ヴォルレウスの戦いに協力するドラゴン達は、それぞれがそれぞれに音頭を取るエルザルドと定期的な報告と協議も行っていたのだが、アレクサンドリアと話していた際にこれだけの龍族が協力しているのにもかかわらず成果が上がり切っていないのは少しおかしい、という話題になり、その後に続きアレクサンドリアが発した、『もし自分たちを邪魔する意図を持つ者がいるとすれば、それは自分たちの手の内を知り尽くしているような者なのではないか』という言葉を聞き、改めてエルザルドが自身の記憶と記録を掘り起こした末に気がついた過去の事実であって、パースとの押し問答の所為ではなかった。

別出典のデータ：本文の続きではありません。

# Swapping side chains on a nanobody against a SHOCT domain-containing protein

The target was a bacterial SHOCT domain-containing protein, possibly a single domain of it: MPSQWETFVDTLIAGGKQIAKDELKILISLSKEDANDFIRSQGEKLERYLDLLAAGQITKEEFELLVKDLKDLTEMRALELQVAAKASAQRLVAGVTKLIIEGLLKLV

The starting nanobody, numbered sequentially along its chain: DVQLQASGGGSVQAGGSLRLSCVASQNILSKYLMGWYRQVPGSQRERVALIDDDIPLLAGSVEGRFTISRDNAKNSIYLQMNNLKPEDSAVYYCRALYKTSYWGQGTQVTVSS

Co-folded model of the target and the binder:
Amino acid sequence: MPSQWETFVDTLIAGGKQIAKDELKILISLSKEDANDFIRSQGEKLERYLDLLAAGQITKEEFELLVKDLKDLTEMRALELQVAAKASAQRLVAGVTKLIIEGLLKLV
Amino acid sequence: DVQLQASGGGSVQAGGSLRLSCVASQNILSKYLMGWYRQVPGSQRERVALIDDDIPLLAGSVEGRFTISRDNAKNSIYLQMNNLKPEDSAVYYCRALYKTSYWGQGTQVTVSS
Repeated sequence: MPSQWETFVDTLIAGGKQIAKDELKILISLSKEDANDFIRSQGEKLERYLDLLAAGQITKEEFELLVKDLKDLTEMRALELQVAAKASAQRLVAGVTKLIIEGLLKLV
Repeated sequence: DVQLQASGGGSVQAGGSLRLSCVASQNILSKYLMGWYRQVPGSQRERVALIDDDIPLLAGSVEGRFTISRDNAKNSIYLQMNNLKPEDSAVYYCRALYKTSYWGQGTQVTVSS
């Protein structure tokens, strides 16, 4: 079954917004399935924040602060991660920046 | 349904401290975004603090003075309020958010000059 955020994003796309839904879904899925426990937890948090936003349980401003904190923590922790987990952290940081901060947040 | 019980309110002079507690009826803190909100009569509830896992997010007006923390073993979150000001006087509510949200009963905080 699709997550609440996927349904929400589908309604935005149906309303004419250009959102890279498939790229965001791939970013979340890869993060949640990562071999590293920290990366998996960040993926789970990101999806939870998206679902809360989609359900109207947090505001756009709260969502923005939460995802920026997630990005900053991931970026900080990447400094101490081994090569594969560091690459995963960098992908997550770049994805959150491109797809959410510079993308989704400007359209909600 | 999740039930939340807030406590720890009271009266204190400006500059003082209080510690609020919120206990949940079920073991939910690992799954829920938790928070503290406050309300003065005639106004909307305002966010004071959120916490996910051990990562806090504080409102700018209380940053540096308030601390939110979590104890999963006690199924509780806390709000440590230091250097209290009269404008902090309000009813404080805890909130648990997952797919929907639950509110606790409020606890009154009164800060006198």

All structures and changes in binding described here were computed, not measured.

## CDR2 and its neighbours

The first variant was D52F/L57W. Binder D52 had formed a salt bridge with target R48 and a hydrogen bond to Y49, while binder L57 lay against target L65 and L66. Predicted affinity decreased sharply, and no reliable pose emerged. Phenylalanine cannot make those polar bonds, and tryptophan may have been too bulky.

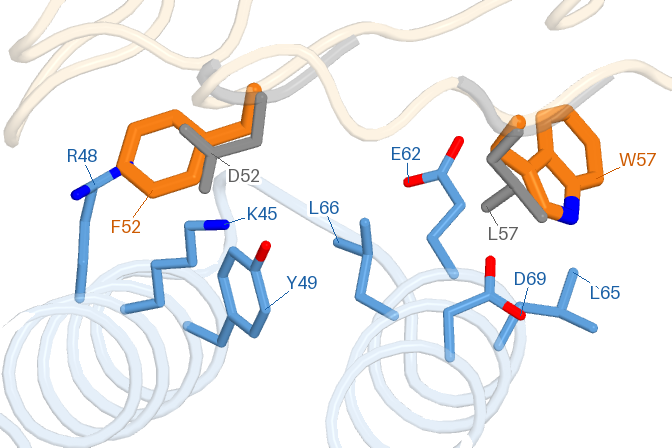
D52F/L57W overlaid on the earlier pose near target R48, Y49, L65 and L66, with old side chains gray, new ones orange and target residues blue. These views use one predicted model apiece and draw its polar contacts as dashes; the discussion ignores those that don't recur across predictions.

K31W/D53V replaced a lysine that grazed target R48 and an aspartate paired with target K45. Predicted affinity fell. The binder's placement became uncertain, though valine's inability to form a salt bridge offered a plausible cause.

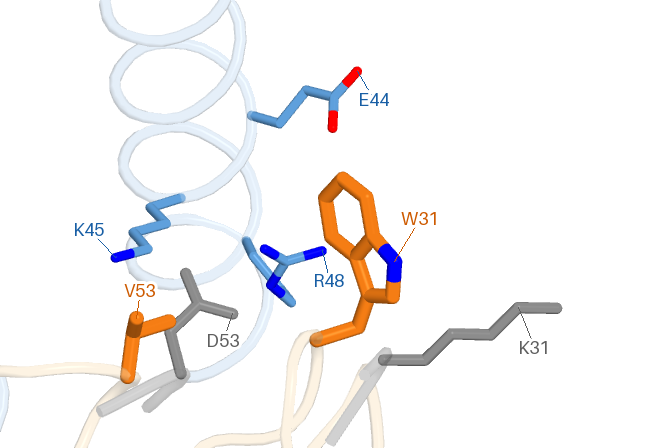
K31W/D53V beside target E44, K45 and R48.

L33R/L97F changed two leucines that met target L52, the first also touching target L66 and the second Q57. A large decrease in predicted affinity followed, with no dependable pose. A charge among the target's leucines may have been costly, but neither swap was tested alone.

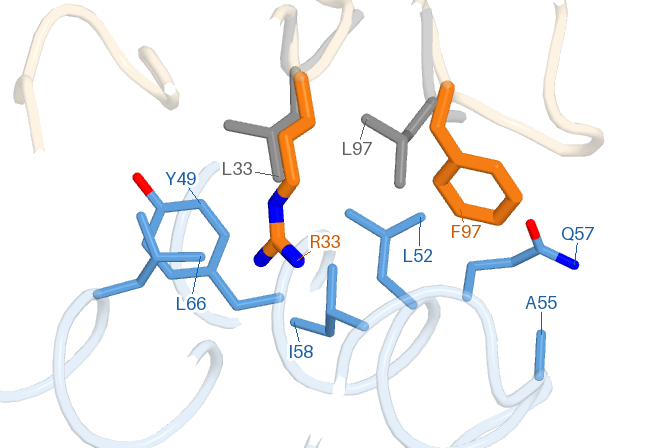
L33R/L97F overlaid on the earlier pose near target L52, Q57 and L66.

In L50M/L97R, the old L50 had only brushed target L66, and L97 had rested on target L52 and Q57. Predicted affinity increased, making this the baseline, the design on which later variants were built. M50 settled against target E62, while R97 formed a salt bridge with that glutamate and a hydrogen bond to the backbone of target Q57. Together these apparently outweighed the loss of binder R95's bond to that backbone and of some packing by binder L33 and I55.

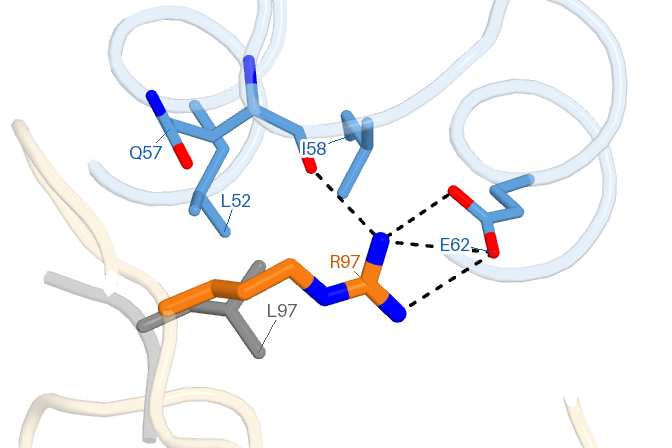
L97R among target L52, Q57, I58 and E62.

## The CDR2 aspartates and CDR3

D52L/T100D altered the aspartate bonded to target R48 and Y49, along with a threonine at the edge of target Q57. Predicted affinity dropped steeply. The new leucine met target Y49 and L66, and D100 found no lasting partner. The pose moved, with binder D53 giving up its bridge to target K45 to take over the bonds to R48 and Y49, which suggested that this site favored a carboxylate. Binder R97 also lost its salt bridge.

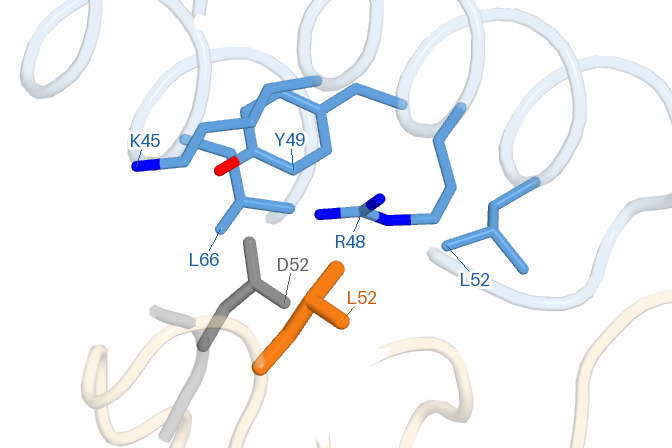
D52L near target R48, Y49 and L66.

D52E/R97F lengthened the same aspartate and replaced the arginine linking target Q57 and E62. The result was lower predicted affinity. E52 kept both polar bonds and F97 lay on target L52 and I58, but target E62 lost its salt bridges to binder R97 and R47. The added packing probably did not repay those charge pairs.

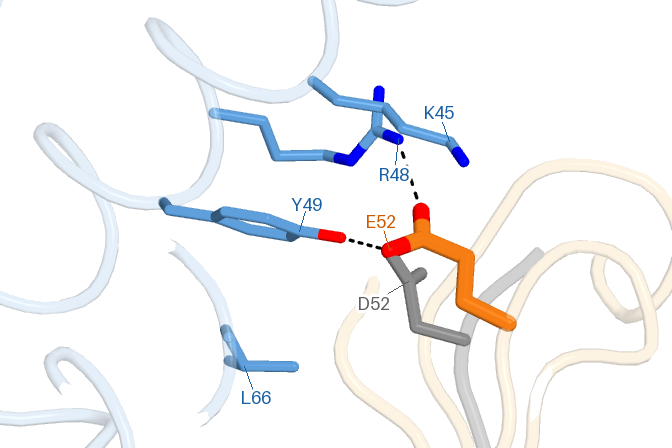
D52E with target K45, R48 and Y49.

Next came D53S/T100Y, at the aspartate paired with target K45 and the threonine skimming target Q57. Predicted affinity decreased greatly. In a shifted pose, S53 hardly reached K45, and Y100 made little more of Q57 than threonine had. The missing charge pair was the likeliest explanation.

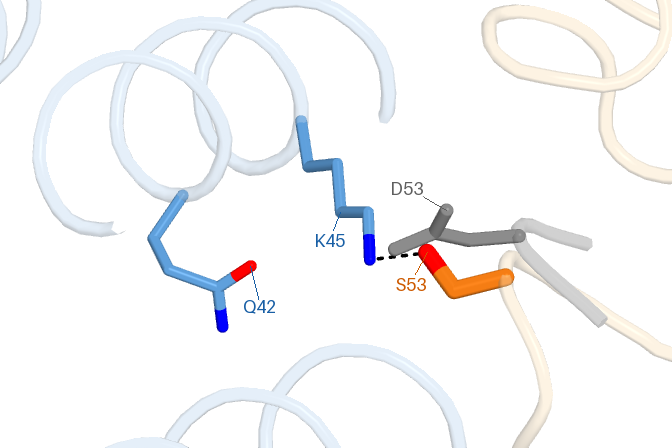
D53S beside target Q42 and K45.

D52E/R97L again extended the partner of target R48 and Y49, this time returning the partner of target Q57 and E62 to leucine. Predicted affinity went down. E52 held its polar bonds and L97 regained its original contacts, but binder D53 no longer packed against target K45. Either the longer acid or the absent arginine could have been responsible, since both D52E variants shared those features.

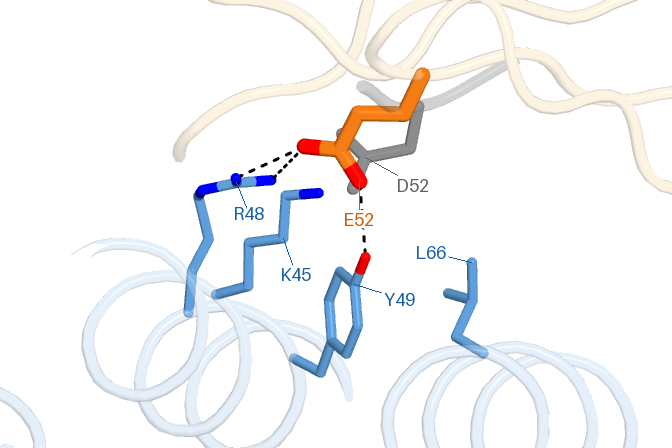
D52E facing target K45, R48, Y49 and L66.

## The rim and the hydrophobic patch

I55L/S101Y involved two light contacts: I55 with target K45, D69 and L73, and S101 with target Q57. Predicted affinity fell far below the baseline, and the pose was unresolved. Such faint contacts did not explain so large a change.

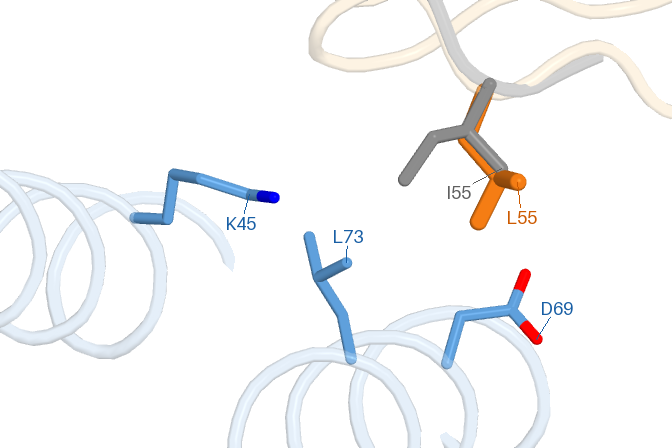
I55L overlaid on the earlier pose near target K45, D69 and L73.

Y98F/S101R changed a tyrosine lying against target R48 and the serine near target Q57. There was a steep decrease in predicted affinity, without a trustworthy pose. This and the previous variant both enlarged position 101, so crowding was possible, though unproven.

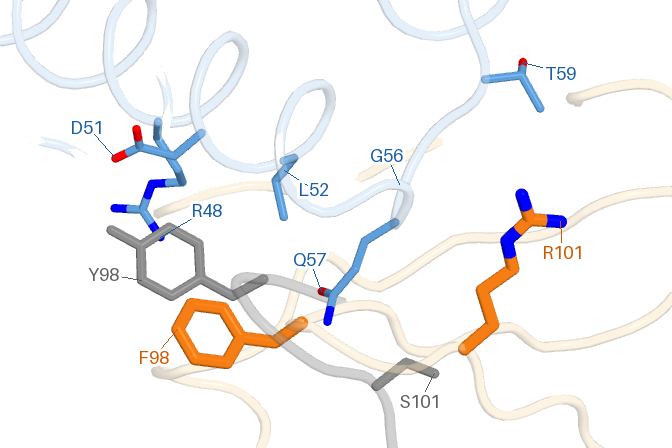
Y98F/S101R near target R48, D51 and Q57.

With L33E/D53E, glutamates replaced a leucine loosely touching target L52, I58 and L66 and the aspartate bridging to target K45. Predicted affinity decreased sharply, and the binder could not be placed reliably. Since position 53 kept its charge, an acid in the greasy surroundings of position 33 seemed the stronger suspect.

『……だから殺したっていうの……? そのままだと、自分の動きを勘づかれてしまうから……』
再び、地獄の底から響くようなガナハの声であった。
『そうだよ。俺が、俺の夢のために殺したんだ。身勝手な理由、かも知れないね。けど、必要な事だった。彼を殺さないということは、俺の生涯を賭けた夢が断たれる、自分から諦めることにつながるからだ。でも、君の気持ちも解るよ。事が成就し終わったら、君が俺を殺してくれていい。俺の仕事は、すぐに済むよ。後ろのコイツを使えば簡単さ』
異常な巨大さに達していた闇の集合体は、もはや国の1つや2つを簡単に覆えるまでに成長していた。本当に上から被さって、覆ってしまえば全てを皆殺しにできるだろう。これを数度繰り返せば、大陸の人間を一夜にして殺し尽くすことなど造作もない。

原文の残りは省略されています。